Like the poll taxes and literacy tests of a bygone era, state issued IDs and voter-roll purges, coupled with reduced voting hours are all intended to keep minorities from exercising their constitutional right to vote.
In addition to voting rights, our courts and penal system discriminate against minorities. Young African American men are arrested four times as often as white men for carrying the same amount of marijuana, which is still illegal in most states. These arrests for minor crimes lead many black teenagers to follow unlawful pursuits rather than paths they may have taken without the scar of the arrest on their record. Also in question is the fairness of our judicial process. Two recent judgments handed down by predominantly white juries emphasize this unfairness.
These Florida verdicts vindicated white men who killed African American teenagers. George Zimmerman's "not guilty" verdict for the murder of Trayvon Martin was considered by many to have a racially influenced outcome. In another case that had racial overtones, a jury was deadlocked on whether Michael Dunn, a white man, was guilty of murder for shooting to death a black teenager over loud music. I wonder if the races of the victim and accused had been switched, if the judgments would have been different. Actually, I really don't wonder; unfortunately I know the answer.
Education is seen as one way to lower the number of incarcerated black men and help minorities become productive, tax-paying members of society. Yet, the Supreme Court stepped in and put up a road block making it harder to accomplish this goal.
In an April 2014 decision, the Supreme Court upheld a Michigan constitutional amendment that bans affirmative action as part of the admission process in the state's public universities. Seven other states currently have the same sanctions. States that forbid affirmative action in higher education, like Florida and California, have seen a significant drop in the enrollment of black and Hispanic students in many of their top colleges and universities.

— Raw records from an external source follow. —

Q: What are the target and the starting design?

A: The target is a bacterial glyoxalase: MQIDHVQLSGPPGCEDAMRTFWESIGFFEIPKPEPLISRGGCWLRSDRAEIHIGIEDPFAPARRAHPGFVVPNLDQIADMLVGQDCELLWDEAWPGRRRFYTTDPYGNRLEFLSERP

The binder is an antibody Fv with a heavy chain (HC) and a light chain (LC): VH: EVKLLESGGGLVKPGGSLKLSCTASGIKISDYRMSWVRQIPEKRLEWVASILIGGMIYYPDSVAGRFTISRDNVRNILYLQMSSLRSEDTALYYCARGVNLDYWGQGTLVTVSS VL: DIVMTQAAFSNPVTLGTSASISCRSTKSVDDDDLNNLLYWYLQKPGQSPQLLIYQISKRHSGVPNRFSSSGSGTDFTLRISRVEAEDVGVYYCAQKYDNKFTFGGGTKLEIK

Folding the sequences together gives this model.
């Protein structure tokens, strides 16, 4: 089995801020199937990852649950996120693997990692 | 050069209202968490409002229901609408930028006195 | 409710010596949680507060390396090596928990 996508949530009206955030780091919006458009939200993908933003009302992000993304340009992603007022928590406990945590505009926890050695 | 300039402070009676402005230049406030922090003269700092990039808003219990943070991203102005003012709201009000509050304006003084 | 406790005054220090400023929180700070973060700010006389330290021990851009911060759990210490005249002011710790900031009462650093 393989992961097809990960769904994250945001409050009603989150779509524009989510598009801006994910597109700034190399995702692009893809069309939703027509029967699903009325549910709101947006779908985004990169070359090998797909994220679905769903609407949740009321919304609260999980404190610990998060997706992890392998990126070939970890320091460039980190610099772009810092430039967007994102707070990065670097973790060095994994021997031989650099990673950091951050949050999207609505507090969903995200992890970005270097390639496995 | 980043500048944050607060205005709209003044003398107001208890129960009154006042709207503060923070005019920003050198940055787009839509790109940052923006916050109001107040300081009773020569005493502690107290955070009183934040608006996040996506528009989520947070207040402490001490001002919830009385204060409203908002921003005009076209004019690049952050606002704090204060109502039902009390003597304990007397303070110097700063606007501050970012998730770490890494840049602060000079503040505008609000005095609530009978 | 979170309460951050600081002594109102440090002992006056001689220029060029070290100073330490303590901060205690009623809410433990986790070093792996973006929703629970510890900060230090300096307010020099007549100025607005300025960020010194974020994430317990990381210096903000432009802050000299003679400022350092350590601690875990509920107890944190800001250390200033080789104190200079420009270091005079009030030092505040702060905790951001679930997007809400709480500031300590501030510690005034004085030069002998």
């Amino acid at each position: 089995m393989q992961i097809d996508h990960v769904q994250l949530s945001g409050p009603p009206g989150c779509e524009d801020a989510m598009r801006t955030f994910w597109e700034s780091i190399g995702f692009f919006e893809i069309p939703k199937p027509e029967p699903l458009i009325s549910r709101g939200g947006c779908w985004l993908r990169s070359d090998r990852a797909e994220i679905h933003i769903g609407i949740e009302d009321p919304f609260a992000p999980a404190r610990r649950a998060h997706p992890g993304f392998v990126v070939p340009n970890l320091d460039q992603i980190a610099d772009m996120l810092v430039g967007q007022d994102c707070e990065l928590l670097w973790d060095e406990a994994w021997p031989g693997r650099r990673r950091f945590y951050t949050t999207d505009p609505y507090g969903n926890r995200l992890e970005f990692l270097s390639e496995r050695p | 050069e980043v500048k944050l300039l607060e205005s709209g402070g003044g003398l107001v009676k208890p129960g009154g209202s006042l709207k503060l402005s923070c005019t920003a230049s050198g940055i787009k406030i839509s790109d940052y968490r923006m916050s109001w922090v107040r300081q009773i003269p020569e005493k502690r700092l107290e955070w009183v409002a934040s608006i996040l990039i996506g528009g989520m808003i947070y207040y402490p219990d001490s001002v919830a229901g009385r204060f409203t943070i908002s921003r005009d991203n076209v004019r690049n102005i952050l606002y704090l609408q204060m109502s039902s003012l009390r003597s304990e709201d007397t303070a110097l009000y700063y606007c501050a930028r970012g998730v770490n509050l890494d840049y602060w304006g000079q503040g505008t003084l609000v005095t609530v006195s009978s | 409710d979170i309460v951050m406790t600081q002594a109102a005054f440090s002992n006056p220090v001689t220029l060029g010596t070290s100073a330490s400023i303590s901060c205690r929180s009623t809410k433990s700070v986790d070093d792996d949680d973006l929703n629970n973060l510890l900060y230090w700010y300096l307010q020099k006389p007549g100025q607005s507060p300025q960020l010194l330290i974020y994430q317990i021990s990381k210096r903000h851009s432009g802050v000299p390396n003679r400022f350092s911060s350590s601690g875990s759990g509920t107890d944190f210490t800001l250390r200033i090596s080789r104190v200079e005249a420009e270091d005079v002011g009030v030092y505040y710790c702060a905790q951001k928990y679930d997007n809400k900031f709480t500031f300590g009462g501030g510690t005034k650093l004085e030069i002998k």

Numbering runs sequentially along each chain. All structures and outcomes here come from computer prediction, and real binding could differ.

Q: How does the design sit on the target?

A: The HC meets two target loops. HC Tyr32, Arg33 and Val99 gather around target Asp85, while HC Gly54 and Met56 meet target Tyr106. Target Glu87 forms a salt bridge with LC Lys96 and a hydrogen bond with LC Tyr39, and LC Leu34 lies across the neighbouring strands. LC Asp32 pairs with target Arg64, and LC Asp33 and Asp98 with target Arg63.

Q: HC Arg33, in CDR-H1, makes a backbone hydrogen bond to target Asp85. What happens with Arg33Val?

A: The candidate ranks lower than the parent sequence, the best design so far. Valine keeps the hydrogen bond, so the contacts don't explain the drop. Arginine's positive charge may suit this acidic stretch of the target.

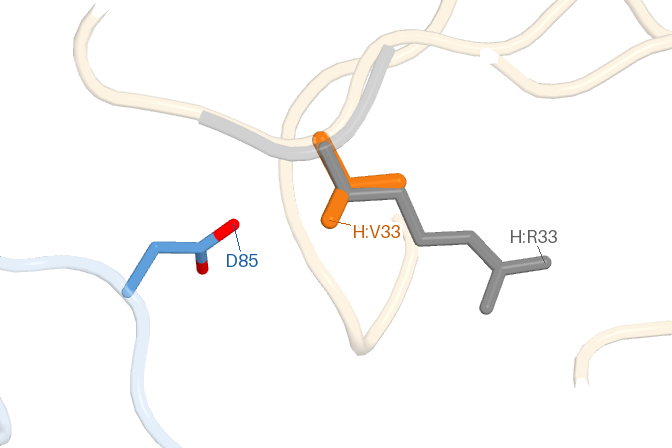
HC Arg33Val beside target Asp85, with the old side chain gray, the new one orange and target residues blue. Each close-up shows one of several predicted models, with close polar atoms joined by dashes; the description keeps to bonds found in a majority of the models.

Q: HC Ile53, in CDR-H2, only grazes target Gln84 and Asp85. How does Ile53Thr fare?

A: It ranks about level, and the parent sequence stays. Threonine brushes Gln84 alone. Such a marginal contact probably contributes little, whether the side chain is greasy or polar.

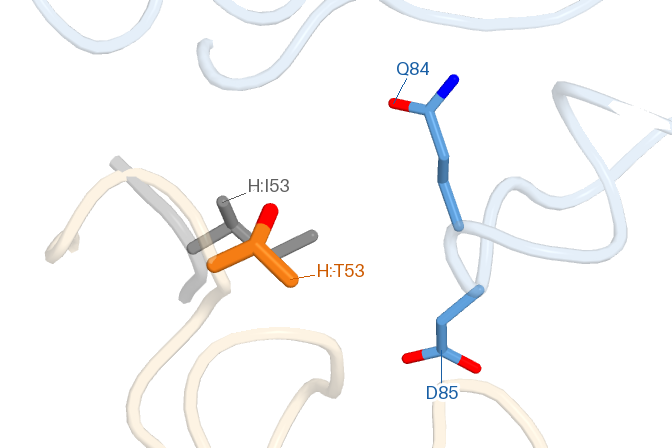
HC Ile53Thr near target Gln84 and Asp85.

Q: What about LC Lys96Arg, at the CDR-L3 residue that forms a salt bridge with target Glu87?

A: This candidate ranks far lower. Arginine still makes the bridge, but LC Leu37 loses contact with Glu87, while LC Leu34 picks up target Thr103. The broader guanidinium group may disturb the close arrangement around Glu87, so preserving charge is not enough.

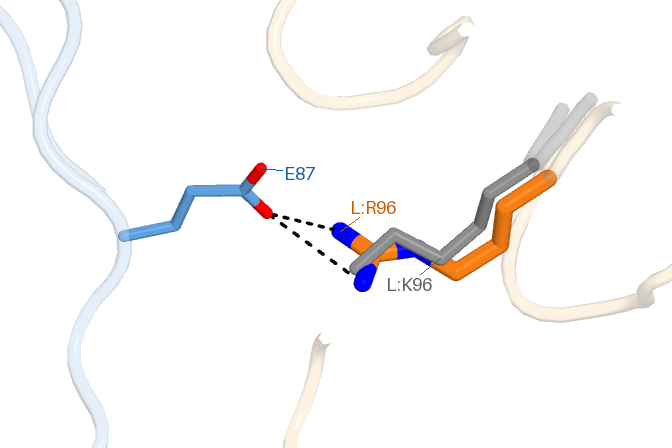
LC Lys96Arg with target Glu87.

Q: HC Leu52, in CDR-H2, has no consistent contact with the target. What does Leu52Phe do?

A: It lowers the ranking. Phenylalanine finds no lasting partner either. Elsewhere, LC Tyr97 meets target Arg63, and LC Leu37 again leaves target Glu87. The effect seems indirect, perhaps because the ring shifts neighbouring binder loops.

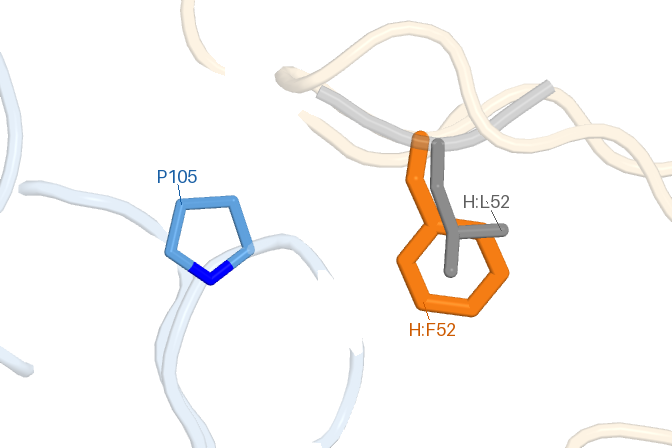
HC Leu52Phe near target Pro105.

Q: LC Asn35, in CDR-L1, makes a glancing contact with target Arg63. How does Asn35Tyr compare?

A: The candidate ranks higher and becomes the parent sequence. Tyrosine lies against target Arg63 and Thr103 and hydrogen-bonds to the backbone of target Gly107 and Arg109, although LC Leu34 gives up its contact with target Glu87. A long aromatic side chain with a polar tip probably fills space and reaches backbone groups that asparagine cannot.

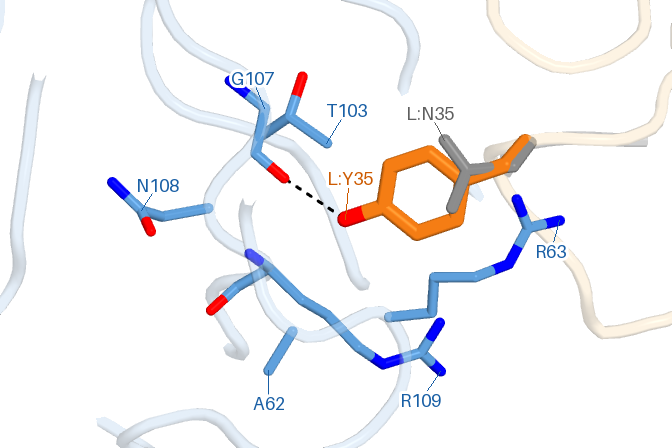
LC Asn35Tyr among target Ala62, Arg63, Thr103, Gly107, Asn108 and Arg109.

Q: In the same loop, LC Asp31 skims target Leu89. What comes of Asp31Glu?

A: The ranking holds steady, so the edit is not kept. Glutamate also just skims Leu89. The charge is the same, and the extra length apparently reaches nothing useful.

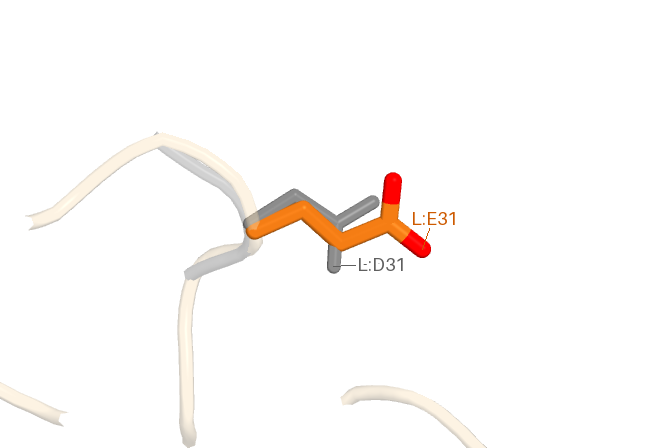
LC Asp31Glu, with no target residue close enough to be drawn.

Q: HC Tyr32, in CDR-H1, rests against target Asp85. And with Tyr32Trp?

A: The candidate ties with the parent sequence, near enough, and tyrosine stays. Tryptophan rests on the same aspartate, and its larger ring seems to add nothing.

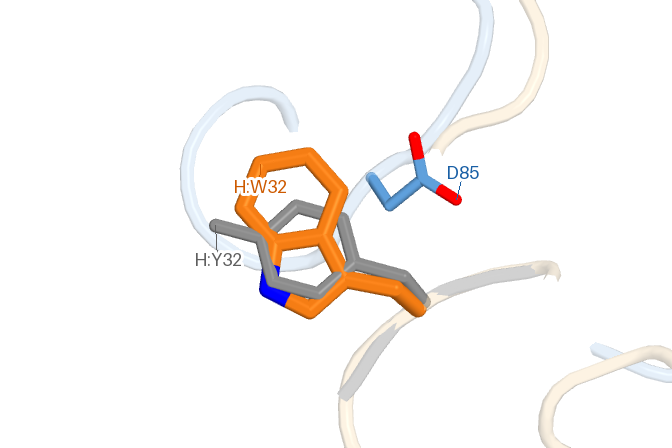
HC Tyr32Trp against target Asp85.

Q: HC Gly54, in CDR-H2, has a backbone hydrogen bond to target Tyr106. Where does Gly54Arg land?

Americans need to take notice of what is happening and not support the rebels that include many Republican elected officials. The diversity, which made our country great, needs to be seen in the leadership of America, as well as its average citizen. Racism is a communal problem and needs everyone working together to make life better, not for just a few, but for all.
The question of how to achieve less racism and more acceptances is complex and has no clear black and white answer.